Evaluation of PKU Sphere in Maternal PKU

Vitaflo

Status

Active, not recruiting

Conditions

Maternal Phenylketonuria

Treatments

Dietary Supplement: PKU sphere

Study type

Observational

Funder types

Other

Industry

Identifiers

NCT04224142

19/NW/0167 (Other Identifier)

256857 (Other Identifier)

MCT-GMP-2018-08-14

Details and patient eligibility

About

This observational study aims to recruit females, aged 16 years and over, with phenylketonuria (PKU) or hyperphenylalaninemia (hyperphe) following dietary management advice pre-conception and/or during pregnancy, who are willing to take PKU sphere as part of their dietarty management.

Full description

The aim of this study is to observe dietary management and metabolic control in women taking PKU sphere pre-conceptually and/or during pregnancy.
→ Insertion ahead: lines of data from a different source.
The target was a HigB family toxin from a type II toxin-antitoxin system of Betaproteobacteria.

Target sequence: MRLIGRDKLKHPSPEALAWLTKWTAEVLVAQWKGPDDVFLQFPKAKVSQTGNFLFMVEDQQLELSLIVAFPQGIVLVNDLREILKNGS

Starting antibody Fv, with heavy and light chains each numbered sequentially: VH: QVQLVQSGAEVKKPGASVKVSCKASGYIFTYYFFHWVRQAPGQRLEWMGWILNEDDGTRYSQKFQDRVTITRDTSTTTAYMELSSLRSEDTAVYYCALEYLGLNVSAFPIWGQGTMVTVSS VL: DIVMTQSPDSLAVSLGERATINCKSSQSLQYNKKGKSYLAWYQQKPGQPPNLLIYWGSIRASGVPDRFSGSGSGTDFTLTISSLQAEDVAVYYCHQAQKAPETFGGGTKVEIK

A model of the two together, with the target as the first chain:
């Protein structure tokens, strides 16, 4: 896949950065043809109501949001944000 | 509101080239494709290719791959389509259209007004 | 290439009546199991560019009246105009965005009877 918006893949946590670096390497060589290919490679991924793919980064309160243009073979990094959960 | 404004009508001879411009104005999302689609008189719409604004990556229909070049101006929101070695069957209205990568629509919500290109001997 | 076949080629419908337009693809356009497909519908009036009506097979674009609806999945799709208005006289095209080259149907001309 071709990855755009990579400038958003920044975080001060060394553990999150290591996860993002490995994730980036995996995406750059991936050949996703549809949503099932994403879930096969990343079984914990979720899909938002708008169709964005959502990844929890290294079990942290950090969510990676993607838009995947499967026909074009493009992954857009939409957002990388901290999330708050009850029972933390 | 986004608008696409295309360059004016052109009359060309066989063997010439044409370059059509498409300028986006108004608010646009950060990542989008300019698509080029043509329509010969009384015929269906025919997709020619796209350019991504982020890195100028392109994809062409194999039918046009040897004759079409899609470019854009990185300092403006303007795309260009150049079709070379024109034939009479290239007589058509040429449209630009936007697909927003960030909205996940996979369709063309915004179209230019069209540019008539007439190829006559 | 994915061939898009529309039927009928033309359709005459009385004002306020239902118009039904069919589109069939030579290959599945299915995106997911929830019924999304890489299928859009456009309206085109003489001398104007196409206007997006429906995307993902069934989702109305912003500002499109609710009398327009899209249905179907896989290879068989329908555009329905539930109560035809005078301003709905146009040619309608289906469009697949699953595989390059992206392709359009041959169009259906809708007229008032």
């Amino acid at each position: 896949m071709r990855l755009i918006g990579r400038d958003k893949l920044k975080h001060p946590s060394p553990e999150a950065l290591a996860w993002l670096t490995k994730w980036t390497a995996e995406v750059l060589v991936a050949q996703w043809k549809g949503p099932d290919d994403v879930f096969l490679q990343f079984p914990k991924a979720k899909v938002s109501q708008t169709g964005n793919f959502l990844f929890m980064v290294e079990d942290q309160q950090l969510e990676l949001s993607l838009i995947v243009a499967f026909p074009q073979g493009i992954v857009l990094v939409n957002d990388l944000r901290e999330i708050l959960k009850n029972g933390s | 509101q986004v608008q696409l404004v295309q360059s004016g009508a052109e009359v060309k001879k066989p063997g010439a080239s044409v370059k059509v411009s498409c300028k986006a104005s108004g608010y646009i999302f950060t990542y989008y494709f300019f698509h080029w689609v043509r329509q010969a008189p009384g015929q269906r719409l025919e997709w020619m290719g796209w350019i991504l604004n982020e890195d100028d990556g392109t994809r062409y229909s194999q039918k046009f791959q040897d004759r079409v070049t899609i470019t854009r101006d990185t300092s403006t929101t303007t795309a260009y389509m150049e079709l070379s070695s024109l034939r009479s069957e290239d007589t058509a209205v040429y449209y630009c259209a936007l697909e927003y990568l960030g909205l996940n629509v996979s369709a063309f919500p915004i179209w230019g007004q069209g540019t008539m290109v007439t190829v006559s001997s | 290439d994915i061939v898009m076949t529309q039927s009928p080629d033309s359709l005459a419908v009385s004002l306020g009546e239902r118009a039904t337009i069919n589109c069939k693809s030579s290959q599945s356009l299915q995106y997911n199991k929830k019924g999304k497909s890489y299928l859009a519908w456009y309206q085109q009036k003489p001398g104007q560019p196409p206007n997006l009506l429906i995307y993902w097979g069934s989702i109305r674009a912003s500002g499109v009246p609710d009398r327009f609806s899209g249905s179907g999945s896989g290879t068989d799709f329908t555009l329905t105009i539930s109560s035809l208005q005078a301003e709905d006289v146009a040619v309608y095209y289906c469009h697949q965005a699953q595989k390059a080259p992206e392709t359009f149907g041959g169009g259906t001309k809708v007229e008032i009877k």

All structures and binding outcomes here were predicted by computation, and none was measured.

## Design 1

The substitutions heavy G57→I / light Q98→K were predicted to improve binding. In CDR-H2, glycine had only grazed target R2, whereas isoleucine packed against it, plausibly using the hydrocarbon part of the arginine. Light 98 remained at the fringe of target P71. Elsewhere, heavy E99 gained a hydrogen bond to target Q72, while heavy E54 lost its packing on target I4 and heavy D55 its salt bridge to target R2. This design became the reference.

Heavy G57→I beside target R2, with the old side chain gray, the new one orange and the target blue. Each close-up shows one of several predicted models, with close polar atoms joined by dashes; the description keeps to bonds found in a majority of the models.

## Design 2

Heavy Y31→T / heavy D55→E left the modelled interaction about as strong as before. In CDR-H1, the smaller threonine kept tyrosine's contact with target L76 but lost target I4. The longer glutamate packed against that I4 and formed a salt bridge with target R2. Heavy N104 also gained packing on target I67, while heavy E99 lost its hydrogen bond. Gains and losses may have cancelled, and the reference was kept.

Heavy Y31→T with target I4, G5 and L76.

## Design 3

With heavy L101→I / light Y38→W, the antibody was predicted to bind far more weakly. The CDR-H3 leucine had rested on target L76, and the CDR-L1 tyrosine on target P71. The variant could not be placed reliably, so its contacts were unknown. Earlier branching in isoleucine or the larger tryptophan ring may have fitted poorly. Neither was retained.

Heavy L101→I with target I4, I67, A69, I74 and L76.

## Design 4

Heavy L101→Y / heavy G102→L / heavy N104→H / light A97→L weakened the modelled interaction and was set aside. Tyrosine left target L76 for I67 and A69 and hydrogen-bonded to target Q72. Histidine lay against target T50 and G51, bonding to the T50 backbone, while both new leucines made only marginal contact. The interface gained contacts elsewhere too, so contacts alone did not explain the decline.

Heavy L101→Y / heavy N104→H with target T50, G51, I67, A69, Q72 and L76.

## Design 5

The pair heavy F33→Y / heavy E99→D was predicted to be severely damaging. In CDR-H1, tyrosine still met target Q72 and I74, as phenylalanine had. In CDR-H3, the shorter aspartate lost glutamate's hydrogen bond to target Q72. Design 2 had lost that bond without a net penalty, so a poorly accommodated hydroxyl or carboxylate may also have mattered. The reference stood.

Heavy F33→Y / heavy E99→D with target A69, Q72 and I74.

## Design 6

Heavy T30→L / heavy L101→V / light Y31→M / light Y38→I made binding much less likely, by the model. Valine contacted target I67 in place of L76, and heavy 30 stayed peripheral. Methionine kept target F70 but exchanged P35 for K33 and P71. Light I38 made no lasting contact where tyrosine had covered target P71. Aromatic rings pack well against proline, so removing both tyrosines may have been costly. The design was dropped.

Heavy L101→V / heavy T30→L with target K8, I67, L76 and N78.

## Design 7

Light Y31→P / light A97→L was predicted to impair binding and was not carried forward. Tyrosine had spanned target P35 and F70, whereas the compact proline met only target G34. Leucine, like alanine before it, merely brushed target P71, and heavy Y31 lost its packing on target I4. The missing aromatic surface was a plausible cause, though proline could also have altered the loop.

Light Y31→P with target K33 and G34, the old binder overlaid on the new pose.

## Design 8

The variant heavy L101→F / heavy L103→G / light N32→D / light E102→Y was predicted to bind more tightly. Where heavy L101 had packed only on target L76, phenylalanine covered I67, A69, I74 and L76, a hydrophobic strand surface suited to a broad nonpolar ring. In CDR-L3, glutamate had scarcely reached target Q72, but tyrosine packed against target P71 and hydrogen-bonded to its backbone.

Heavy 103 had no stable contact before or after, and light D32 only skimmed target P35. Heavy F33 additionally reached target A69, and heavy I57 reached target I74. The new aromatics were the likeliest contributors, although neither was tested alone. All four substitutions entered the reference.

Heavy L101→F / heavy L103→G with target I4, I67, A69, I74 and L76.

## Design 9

To do this the following data points will be captured:

Blood spot phenylalanine and tyrosine levels to measure metabolic control
Changes to dietary management and any adaptations arising from incorporating PKU Sphere
Compliance/adherence of patients to their recommended amount of protein substitute prescription.
Tolerance of PKU sphere with respect to gastrointestinal (GI) symptoms and pregnancy associated nausea and vomiting.
Acceptability of concurrent protein substitute(s) (if applicable).
Nutritional status and weight management.
Routine standard of care data on the final pregnancy outcome and postpartum.

Enrollment

11 patients

Sex

Female

Ages

16+ years old

Volunteers

No Healthy Volunteers

Inclusion criteria

Diagnosis of phenylketonuria (PKU) or hyperphenylalaninemia (hyperphe) which requires dietary management during pre-conception and/or pregnancy.
Aged 16 years and above.
Following dietary management advice pre-conceptually and/or during pregnancy, aiming for phenylalanine levels of 120-250µmol/L.
Prior positive PKU sphere taste test completed as part of routine care.
Chosen to take part or full requirement of protein substitute as PKU sphere pre-conceptually and/or during pregnancy.
Willingly given, written, informed consent from patient.
Participant is, in the opinion of the investigator, able to participate and can comply with the study protocol.

Exclusion criteria

Conception of pregnancy without commencement of phe-restricted diet and blood phenylalanine not maintained within target range by 10 weeks' gestation.
Patients with known soya, milk or fish allergies / intolerance.
Intake of pegvaliase or large neutral amino acids within 30 days prior to screening visit.
Patients who are currently participating in, plan to participate in, or have participated in an interventional investigational drug, food or medical device trial within 30 days prior to screening visit.